Before the sun came up, the Everglades belonged to sound and shadow.
I was already knee-deep in water, moving slowly, probing ahead with a stick—listening for the subtle shifts that meant something large had moved nearby. The air was heavy with the smell of wet earth and decay, thick enough to taste. Insects hovered close. Birds were just beginning to wake.
I was alone, as I often was, following GPS coordinates through dense vegetation, surveying for invasive species that didn’t belong here. My waders were cinched tight at the ankles with duct tape—a field fix many of us women in the field relied on back then. It helped keep suction from locking you in place, and if water rose too fast, you needed to be able to move. I carried a knife, always. In the Everglades, that wasn’t optional.

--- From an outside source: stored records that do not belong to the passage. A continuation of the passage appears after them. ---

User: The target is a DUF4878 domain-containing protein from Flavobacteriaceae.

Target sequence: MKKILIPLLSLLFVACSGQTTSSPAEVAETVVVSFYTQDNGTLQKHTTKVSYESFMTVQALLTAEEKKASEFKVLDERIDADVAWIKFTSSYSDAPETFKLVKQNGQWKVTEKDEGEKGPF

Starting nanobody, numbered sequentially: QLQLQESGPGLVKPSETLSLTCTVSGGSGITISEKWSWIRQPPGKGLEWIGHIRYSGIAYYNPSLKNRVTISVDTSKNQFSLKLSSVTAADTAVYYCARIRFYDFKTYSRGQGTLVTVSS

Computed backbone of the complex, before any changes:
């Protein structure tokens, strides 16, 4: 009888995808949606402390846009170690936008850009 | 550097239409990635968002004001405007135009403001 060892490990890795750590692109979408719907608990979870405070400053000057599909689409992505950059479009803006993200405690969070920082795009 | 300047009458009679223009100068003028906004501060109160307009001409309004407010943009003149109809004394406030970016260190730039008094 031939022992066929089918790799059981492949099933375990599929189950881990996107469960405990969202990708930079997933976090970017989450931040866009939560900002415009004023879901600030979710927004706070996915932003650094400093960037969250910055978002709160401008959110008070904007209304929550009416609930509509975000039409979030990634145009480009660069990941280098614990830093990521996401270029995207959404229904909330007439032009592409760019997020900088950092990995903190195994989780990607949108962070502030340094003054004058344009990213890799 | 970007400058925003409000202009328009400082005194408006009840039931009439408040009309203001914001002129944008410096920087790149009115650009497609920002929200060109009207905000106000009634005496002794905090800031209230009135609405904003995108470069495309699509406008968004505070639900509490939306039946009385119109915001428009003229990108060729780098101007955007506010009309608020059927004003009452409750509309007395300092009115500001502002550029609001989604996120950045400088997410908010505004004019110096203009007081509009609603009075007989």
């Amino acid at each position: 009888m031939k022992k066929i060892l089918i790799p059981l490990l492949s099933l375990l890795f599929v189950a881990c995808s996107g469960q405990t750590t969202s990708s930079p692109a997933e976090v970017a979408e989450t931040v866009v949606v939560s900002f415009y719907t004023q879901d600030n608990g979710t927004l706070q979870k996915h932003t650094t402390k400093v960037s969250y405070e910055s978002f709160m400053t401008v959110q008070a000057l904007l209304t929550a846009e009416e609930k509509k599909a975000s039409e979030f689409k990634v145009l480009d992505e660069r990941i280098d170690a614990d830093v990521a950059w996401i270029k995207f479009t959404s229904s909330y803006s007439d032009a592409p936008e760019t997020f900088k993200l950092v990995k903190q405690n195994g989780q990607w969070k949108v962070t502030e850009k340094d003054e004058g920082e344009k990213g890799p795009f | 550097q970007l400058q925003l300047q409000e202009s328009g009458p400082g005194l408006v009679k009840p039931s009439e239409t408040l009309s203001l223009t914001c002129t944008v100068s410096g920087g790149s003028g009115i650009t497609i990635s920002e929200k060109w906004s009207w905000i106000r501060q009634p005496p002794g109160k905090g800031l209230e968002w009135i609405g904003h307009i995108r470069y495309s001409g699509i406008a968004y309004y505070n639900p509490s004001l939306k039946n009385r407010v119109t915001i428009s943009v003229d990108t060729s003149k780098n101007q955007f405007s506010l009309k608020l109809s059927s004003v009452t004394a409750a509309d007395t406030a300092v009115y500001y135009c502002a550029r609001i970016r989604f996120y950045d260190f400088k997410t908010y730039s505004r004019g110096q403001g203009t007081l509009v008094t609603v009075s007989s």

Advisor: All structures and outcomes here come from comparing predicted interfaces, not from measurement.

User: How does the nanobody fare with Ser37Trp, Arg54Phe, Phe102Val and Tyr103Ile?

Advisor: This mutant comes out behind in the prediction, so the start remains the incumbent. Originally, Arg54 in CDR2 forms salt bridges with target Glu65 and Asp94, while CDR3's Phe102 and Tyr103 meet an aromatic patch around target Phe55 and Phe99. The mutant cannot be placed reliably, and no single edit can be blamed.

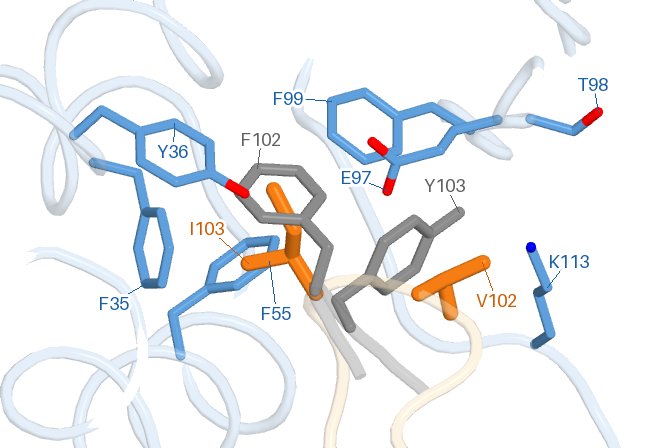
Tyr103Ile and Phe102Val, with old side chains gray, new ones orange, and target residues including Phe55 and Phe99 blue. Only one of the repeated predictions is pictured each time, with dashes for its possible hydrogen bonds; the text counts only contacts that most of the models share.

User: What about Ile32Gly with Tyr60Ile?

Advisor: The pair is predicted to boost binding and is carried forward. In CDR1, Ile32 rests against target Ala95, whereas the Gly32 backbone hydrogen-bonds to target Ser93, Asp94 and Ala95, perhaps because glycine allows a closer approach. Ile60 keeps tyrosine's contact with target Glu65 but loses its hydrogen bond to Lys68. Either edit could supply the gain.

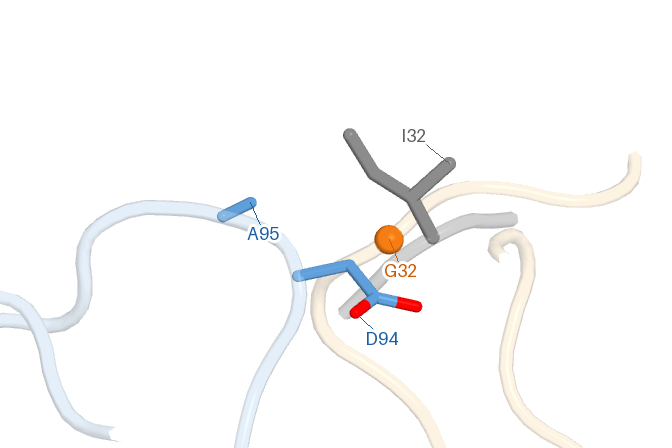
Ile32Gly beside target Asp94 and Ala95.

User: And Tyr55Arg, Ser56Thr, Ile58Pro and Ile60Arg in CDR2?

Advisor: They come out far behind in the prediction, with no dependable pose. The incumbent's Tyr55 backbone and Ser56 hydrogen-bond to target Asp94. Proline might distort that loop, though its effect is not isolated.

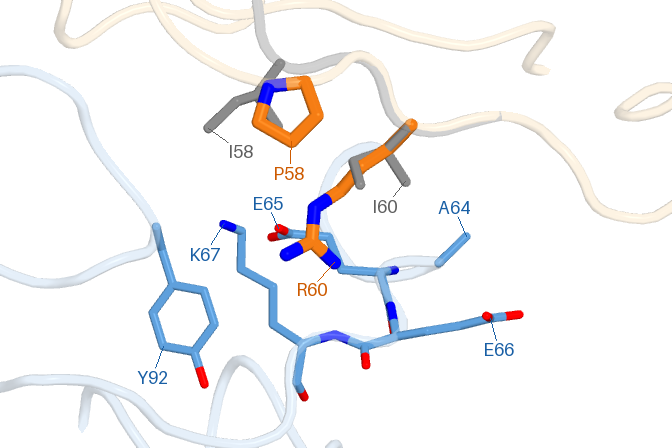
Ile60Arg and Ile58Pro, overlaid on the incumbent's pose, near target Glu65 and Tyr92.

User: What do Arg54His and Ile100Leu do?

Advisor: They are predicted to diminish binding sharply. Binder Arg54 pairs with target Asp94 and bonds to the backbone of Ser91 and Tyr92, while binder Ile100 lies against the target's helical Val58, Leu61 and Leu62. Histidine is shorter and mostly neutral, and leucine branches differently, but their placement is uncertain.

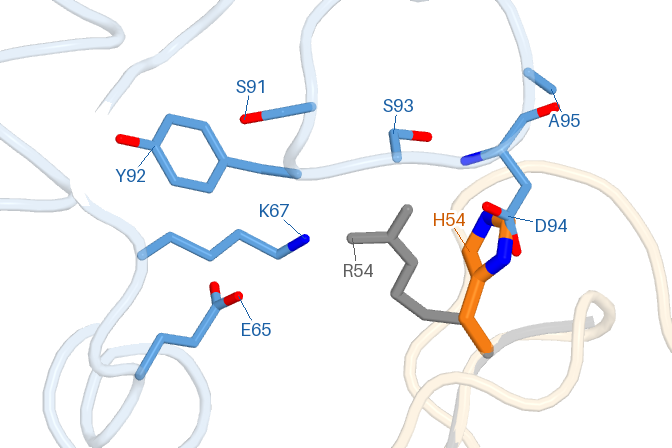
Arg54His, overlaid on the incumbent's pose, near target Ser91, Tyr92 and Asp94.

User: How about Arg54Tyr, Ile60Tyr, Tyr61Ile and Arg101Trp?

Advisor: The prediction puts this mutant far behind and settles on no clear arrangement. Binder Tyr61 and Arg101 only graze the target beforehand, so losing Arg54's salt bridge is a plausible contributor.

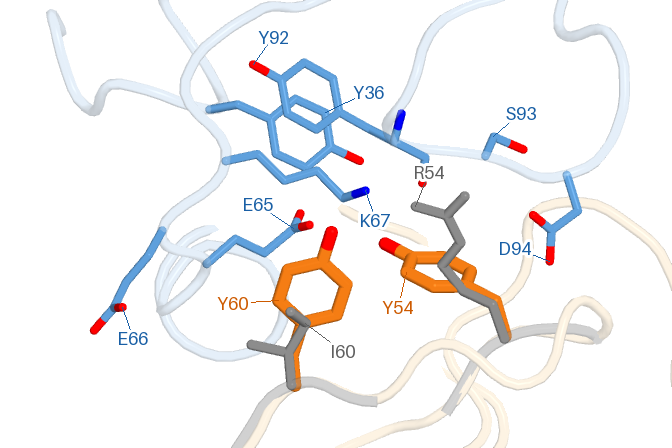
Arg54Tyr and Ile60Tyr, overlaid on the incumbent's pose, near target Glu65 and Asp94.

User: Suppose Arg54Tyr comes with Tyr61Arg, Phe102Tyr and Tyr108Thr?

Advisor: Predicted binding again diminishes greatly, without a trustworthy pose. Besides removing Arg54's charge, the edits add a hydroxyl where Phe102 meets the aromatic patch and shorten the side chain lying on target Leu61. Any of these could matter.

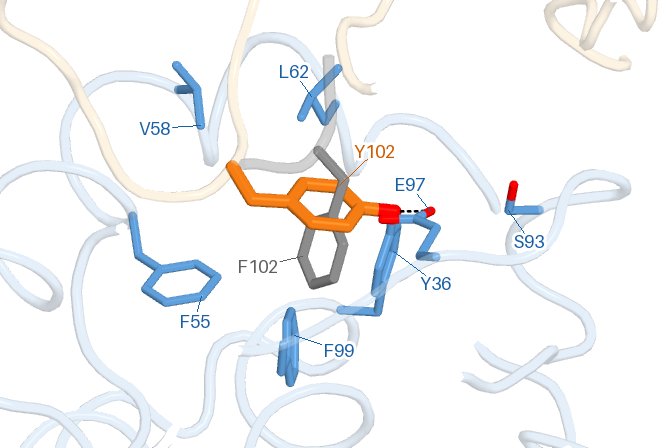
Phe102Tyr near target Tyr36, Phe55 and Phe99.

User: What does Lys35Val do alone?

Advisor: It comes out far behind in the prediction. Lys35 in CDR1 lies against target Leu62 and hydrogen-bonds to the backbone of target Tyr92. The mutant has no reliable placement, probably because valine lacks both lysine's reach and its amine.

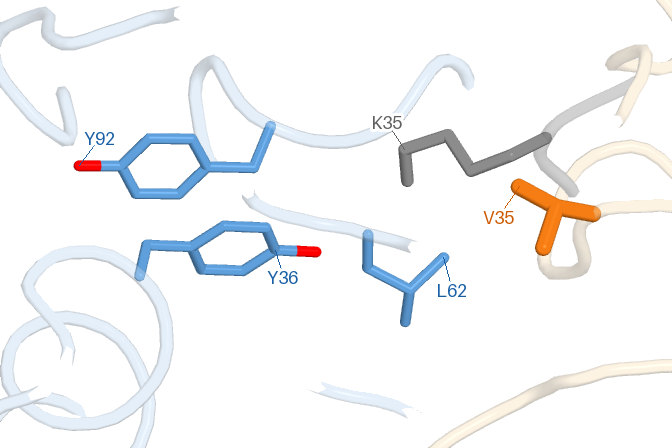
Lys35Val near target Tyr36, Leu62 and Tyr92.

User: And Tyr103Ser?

Then the sun broke the horizon.
For a split second, the light cut through the dense vegetation and blinded me, forcing me to stop. And when my eyes adjusted, the landscape shifted.
Wild orchids emerged from the shadows—butterfly orchids, ghost orchids—suspended in the trees, pale and luminous in the early light. They hadn’t appeared suddenly. They had been there all along, hidden until the darkness lifted.
I stood still, water pressing against my legs, birds now fully awake, wings moving through the air around me. In that narrow window between night and day, the Everglades revealed itself—quiet, deliberate, and breathtaking.
It was a moment I will never forget.